Podomètre : hm... 1 727 pas (oui c'est moins que quand je vais chercher mon pain... et pourtant !)

Cumul : 303 614 pas / 263,7 km

Météo : Soleil puis Pluie


Rushes :  90,9 Go

En face de chez Jean-Jacques, c'est une école. Au numéro 7. L'article d'hier ne veut décidément pas se détacher de moi. Comme un signe que cette journée ne nous fera pas avancer de la même manière que les précédentes. Jean-Jacques non plus ne se détachera pas de nous à notre départ. C'est assez beau de voir cet homme pudique être touché par notre duo, presque mine de rien... Nous descendons donc ensemble la Grand Rue, jusqu'à l'une des trois Eglises de Melle, et pas des moindre : la belle et symbolique Eglise Saint Hilaire. Et nous n'y sommes pas encore entrés que nous rejoint Didier, le photographe que nous avons rencontré hier soir, et qui a comme moi passé la nuit à poster un article sur nous et à chercher un itinéraire qui nous sera adapté !
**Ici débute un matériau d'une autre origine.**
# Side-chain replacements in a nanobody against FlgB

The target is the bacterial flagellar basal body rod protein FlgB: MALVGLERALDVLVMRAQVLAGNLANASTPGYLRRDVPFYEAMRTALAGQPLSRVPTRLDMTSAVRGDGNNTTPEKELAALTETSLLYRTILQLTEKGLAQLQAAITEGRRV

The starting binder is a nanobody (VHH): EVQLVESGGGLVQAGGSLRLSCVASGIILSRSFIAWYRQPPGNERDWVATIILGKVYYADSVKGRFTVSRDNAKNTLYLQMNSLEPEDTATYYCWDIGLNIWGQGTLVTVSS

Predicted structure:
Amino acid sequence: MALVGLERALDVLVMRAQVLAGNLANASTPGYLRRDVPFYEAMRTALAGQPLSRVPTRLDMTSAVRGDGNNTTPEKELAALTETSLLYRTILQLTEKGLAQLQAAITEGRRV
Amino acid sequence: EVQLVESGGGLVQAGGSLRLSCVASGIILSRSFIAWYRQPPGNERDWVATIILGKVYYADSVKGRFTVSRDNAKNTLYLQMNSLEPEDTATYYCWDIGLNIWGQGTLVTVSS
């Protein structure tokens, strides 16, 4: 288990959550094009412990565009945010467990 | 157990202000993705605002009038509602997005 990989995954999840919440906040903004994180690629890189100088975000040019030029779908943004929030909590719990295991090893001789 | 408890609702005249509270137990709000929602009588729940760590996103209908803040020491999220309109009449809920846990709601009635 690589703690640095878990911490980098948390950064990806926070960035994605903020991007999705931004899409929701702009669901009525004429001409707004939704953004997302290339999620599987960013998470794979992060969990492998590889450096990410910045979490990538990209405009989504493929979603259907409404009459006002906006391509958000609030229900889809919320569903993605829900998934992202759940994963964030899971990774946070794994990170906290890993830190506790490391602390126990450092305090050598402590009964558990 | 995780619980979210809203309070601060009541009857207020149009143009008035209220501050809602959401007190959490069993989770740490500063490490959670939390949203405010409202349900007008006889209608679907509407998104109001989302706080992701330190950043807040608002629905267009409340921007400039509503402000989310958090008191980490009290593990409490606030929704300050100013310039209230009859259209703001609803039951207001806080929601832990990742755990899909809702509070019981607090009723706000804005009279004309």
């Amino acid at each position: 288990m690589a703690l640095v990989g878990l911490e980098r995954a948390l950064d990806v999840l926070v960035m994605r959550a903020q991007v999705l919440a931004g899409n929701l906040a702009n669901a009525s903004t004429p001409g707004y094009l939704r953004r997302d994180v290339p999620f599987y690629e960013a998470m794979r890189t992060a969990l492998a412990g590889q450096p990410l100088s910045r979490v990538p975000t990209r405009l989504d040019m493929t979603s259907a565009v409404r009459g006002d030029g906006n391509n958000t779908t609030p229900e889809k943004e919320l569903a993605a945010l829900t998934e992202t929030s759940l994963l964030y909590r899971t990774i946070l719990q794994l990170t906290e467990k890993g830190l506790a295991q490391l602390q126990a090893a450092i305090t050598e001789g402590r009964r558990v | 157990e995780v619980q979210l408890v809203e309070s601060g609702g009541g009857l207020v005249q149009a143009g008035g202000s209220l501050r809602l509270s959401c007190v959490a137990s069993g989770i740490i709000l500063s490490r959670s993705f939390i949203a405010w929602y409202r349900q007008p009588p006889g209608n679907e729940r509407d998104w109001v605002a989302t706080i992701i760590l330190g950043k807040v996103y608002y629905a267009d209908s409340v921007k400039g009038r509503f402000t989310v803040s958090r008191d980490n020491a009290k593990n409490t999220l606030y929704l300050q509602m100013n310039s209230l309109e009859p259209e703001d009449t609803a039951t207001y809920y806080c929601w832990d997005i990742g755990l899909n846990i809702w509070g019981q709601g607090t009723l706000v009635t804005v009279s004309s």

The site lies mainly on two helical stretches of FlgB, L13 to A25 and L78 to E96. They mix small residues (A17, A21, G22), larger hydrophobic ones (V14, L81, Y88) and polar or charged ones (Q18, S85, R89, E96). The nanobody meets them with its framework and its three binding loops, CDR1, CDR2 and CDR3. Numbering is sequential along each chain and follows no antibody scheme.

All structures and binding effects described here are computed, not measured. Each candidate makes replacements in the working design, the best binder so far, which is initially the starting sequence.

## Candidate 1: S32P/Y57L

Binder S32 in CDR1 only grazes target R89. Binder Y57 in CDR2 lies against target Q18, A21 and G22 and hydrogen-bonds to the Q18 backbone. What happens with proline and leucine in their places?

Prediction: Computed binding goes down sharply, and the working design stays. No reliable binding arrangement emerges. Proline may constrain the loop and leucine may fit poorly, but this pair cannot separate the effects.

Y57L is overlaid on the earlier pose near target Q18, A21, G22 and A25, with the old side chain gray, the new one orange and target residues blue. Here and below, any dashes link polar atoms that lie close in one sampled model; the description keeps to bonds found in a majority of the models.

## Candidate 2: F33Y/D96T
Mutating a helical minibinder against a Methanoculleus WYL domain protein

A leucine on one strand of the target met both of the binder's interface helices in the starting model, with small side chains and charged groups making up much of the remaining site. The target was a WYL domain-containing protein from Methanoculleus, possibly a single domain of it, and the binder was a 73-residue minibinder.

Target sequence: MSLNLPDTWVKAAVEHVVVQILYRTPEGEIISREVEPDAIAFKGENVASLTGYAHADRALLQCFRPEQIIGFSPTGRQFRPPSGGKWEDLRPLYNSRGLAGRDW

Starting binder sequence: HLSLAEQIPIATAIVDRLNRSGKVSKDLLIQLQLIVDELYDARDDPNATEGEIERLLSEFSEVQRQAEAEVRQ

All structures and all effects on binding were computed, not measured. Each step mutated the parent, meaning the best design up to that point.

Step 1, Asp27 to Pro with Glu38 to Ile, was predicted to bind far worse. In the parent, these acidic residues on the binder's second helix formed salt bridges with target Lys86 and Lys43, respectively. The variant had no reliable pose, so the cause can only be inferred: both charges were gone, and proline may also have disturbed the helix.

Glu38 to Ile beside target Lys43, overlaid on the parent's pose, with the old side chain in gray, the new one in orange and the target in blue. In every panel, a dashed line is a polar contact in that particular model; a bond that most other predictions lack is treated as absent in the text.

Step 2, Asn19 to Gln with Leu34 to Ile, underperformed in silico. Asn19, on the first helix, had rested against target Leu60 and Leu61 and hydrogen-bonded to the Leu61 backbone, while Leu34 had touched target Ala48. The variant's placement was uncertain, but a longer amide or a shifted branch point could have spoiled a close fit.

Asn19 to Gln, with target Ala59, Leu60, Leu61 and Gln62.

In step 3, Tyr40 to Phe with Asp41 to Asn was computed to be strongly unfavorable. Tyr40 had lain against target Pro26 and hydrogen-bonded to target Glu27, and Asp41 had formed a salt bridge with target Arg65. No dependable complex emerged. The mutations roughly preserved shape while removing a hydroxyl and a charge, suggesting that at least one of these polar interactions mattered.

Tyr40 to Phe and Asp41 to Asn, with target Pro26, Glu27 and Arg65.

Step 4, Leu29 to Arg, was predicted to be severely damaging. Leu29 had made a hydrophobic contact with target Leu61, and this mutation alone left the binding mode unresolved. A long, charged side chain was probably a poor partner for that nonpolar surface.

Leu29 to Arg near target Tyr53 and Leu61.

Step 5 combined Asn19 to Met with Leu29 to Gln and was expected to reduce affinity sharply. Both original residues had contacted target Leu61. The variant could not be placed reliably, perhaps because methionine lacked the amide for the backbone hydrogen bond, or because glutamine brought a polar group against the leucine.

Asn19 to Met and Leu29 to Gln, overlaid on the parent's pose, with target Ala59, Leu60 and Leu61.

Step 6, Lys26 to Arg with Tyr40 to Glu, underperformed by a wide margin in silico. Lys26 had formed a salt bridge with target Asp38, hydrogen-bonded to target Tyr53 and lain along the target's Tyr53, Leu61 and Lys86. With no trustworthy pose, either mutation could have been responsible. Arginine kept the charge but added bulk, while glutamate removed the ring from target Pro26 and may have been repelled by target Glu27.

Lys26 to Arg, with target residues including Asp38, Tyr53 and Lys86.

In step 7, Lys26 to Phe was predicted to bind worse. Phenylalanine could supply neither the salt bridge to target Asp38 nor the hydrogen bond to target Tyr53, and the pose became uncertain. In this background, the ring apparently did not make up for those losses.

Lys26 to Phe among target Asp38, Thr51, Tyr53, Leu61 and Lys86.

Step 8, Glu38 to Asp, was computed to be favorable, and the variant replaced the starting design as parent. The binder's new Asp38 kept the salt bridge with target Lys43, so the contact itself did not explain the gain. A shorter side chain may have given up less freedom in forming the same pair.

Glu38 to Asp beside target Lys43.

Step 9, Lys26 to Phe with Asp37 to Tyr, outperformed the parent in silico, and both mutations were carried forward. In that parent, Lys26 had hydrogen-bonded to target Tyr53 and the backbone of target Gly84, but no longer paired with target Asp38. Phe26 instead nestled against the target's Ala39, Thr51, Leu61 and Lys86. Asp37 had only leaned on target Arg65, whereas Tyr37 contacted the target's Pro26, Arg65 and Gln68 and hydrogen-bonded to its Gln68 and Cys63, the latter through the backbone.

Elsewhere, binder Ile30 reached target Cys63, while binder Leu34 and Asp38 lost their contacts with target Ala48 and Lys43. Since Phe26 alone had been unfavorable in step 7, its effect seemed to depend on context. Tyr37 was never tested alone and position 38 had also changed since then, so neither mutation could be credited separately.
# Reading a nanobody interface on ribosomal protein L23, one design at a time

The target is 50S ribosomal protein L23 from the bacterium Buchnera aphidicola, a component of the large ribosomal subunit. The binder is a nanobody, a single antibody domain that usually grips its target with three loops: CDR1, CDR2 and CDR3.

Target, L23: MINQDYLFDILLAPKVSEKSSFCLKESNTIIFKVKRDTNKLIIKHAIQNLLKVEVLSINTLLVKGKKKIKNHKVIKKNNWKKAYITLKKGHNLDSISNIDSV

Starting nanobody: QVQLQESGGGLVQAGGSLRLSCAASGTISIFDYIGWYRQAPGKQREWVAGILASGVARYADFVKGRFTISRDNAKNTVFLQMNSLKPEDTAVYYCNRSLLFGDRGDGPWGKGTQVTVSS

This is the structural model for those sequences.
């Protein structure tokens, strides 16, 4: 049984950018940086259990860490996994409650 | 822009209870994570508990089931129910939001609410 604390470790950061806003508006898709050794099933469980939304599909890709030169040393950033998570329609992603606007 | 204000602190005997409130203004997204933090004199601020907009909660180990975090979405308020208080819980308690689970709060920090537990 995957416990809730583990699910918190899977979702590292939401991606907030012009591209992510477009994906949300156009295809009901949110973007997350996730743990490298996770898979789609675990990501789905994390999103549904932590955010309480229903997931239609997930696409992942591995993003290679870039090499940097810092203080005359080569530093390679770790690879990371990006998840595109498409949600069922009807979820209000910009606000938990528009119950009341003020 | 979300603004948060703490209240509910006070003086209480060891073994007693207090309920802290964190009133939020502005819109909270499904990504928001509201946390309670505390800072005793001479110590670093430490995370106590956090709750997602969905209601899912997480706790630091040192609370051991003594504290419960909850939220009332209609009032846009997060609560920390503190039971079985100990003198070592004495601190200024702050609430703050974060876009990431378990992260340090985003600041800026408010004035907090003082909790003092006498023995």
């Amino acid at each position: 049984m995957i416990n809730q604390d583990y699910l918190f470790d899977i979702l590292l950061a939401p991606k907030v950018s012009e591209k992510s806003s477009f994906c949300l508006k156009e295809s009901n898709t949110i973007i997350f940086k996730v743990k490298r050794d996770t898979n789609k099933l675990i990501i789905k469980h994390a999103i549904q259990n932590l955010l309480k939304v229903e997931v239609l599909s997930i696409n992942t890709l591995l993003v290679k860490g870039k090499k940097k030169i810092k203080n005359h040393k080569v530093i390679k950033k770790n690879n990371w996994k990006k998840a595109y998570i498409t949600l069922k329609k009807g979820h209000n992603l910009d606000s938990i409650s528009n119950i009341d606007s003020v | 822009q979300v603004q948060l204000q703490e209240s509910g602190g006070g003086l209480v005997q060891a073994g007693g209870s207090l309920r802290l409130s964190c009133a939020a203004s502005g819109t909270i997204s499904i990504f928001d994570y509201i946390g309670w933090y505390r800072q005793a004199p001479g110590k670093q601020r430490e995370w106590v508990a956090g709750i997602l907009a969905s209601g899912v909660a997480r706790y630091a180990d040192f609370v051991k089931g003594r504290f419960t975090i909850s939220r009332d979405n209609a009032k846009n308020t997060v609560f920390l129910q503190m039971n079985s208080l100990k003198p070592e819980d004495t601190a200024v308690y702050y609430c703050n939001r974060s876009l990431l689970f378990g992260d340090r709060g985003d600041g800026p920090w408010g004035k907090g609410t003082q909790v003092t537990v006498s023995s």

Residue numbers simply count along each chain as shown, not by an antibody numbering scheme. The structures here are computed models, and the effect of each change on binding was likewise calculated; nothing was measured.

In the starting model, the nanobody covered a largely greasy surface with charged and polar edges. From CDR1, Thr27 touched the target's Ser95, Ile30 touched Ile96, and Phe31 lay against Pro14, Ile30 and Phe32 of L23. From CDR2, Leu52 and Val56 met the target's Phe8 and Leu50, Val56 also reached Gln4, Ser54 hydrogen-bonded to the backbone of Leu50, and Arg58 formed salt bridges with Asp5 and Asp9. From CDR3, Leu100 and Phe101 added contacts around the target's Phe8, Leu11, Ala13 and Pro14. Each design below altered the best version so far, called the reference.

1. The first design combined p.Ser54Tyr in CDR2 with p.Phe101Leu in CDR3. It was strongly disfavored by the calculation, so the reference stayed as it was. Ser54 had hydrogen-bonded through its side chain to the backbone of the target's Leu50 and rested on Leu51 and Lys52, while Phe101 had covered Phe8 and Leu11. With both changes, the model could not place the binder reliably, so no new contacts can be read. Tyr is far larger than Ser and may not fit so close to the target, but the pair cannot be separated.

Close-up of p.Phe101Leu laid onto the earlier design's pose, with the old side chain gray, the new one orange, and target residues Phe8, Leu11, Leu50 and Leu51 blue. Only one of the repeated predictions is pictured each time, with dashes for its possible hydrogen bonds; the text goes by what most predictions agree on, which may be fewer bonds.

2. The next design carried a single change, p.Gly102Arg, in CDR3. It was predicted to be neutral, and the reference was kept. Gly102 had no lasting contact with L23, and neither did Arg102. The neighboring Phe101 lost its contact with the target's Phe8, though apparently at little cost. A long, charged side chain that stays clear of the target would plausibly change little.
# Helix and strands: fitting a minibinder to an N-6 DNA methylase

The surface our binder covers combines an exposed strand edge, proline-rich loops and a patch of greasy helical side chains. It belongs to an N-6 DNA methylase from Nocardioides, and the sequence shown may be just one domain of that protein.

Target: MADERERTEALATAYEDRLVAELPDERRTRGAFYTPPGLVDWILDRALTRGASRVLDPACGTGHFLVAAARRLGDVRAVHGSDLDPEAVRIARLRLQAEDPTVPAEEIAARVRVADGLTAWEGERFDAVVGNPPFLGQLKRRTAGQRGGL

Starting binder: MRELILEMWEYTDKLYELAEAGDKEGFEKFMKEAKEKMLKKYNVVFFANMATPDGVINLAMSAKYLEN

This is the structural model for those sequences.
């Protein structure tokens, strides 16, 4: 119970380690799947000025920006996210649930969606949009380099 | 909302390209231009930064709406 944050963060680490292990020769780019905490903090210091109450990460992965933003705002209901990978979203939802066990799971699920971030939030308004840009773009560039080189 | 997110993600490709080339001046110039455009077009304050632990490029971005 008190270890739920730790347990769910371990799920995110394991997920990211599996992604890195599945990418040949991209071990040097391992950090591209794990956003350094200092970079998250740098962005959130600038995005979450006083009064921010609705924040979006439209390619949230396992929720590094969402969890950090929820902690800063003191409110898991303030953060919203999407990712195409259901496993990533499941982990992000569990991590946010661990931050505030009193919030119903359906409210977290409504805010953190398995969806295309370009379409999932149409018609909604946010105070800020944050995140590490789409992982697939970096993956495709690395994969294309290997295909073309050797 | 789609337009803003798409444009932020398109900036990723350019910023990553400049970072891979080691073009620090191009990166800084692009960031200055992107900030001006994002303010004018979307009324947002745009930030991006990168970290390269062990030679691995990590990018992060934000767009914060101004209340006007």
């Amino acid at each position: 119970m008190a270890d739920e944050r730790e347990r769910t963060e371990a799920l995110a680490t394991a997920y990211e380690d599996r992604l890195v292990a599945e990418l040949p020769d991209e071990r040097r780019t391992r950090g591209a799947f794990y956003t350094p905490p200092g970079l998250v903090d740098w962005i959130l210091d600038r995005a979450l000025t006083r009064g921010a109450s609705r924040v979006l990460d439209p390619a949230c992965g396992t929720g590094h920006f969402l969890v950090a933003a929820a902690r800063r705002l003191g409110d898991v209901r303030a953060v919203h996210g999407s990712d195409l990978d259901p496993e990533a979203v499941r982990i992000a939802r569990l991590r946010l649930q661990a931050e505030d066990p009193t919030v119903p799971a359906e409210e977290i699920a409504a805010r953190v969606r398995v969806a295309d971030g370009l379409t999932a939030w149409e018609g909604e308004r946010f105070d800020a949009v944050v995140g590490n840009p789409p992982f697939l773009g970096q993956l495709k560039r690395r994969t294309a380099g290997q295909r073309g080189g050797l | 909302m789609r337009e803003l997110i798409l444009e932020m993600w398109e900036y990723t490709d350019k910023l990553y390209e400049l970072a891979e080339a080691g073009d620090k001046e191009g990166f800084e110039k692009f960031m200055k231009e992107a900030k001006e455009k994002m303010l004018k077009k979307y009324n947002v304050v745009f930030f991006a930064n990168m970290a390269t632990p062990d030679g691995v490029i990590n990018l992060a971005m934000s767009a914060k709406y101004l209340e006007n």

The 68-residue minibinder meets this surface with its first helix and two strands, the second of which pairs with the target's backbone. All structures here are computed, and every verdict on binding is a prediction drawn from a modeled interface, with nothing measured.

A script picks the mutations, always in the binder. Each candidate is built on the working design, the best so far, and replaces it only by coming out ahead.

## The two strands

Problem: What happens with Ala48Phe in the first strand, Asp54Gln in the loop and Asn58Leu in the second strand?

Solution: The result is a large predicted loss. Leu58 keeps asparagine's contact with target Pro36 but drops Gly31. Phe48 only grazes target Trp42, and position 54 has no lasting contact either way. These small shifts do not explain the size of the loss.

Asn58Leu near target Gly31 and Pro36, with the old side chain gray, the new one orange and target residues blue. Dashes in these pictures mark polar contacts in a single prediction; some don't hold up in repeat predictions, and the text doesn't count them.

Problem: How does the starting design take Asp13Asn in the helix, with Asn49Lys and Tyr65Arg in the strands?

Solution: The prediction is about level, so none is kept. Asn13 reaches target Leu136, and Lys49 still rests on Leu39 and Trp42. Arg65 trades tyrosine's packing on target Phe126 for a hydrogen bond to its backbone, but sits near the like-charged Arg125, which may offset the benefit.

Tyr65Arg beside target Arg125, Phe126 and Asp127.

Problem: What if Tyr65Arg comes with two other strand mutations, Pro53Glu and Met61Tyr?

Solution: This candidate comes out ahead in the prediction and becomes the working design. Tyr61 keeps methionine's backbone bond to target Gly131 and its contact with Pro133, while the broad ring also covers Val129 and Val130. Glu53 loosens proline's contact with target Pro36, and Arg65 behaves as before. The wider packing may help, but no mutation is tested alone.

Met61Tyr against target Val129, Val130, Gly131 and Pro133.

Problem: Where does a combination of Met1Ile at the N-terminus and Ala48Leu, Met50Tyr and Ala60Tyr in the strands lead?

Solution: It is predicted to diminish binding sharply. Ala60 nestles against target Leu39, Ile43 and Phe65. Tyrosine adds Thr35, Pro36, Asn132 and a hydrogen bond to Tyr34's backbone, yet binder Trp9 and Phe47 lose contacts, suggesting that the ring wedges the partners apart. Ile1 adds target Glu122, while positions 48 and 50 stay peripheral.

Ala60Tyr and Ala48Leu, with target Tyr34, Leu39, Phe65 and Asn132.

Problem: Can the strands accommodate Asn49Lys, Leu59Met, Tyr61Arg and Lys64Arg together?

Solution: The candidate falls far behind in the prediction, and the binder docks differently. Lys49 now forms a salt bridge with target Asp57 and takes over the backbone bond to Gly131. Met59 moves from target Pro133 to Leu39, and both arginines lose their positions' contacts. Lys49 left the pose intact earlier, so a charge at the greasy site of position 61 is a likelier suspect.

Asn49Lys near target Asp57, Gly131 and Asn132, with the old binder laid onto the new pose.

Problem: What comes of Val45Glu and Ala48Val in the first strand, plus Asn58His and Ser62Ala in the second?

Si Alain a jusqu'ici été fasciné par la quasi totalité des lieux traversés, je sens pour ma part que c'est ici que je tombe amoureuse. 3500 habitants, 5000 si l'on inclus les proches villages de Saint Martin et de Saint Roman. Et un tel dynamisme pourtant, une vie associative jeune et développée, des iniatives originales, créatives, bienveillantes. L'état d'esprit de chacun semble constructif, investi, nourrissant. Quelle douce puissance.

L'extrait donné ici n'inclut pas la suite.